## [Activity]
Each line from the one containing "K110Y with target" through the last line of the entries below is to be transcribed exactly. Nothing else belongs in the reply.

(Stored records)
____

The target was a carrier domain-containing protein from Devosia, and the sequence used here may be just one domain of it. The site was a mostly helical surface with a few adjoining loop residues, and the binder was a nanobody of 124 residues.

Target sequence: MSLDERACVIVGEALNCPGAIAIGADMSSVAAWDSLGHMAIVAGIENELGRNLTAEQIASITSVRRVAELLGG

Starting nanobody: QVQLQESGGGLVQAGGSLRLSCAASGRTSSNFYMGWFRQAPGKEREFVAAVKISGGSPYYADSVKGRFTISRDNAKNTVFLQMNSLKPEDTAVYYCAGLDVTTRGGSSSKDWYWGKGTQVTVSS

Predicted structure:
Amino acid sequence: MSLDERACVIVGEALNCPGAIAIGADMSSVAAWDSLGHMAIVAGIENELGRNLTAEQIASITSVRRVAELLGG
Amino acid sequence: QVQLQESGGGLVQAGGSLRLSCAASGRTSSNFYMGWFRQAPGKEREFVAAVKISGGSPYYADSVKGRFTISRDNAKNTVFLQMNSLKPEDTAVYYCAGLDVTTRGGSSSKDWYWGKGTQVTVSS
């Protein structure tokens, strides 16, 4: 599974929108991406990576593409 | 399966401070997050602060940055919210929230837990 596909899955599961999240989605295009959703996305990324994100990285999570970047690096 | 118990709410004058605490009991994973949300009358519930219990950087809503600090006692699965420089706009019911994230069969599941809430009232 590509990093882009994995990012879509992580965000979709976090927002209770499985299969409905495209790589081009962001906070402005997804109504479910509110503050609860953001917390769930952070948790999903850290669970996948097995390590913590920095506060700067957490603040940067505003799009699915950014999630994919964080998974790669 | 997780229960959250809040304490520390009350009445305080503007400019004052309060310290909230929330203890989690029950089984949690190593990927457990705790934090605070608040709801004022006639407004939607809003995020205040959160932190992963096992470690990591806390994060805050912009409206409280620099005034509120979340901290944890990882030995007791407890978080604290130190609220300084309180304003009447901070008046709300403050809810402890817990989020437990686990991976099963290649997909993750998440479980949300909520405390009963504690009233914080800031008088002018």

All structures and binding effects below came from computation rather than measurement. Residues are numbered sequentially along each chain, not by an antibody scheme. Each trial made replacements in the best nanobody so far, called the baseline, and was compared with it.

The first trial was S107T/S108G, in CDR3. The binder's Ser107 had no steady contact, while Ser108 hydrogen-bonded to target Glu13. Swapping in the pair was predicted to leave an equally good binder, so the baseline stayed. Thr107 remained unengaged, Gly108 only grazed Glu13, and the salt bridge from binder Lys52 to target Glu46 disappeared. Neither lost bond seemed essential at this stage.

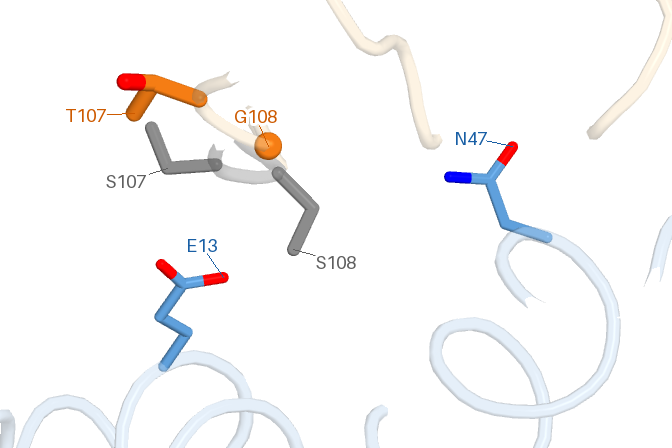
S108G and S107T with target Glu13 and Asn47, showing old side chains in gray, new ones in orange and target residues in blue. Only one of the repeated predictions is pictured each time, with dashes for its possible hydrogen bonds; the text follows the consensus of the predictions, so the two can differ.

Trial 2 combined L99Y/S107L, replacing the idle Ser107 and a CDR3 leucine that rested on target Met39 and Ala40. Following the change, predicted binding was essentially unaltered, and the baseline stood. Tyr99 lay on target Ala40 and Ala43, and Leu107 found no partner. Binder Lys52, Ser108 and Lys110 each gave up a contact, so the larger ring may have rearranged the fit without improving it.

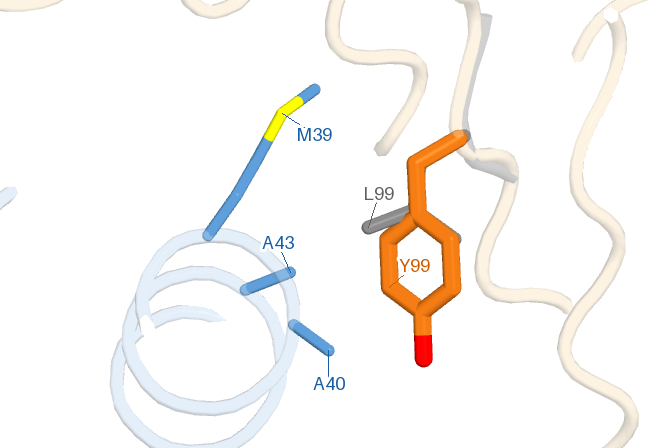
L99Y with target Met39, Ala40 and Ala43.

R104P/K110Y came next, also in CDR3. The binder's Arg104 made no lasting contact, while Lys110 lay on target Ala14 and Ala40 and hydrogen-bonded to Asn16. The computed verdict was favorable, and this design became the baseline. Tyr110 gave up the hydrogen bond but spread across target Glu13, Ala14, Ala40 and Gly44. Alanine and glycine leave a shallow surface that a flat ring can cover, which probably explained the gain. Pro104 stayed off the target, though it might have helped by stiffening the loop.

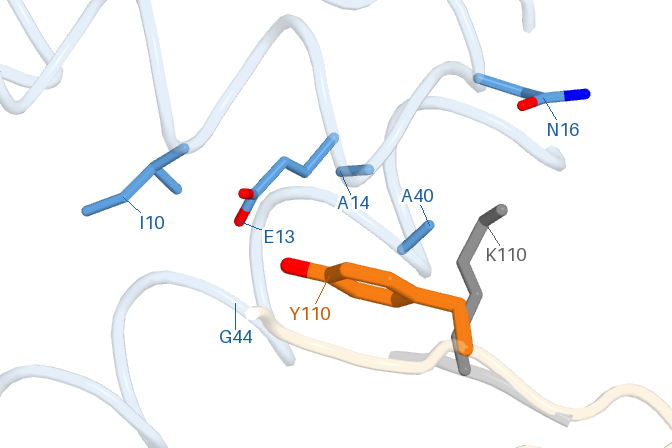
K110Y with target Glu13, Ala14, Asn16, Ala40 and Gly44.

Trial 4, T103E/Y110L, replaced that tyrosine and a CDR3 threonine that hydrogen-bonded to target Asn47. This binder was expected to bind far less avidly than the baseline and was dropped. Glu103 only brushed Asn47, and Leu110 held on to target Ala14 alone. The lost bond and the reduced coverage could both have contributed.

____

## [Result for this task]
K110Y with target Glu13, Ala14, Asn16, Ala40 and Gly44.

Trial 4, T103E/Y110L, replaced that tyrosine and a CDR3 threonine that hydrogen-bonded to target Asn47. This binder was expected to bind far less avidly than the baseline and was dropped. Glu103 only brushed Asn47, and Leu110 held on to target Ala14 alone. The lost bond and the reduced coverage could both have contributed.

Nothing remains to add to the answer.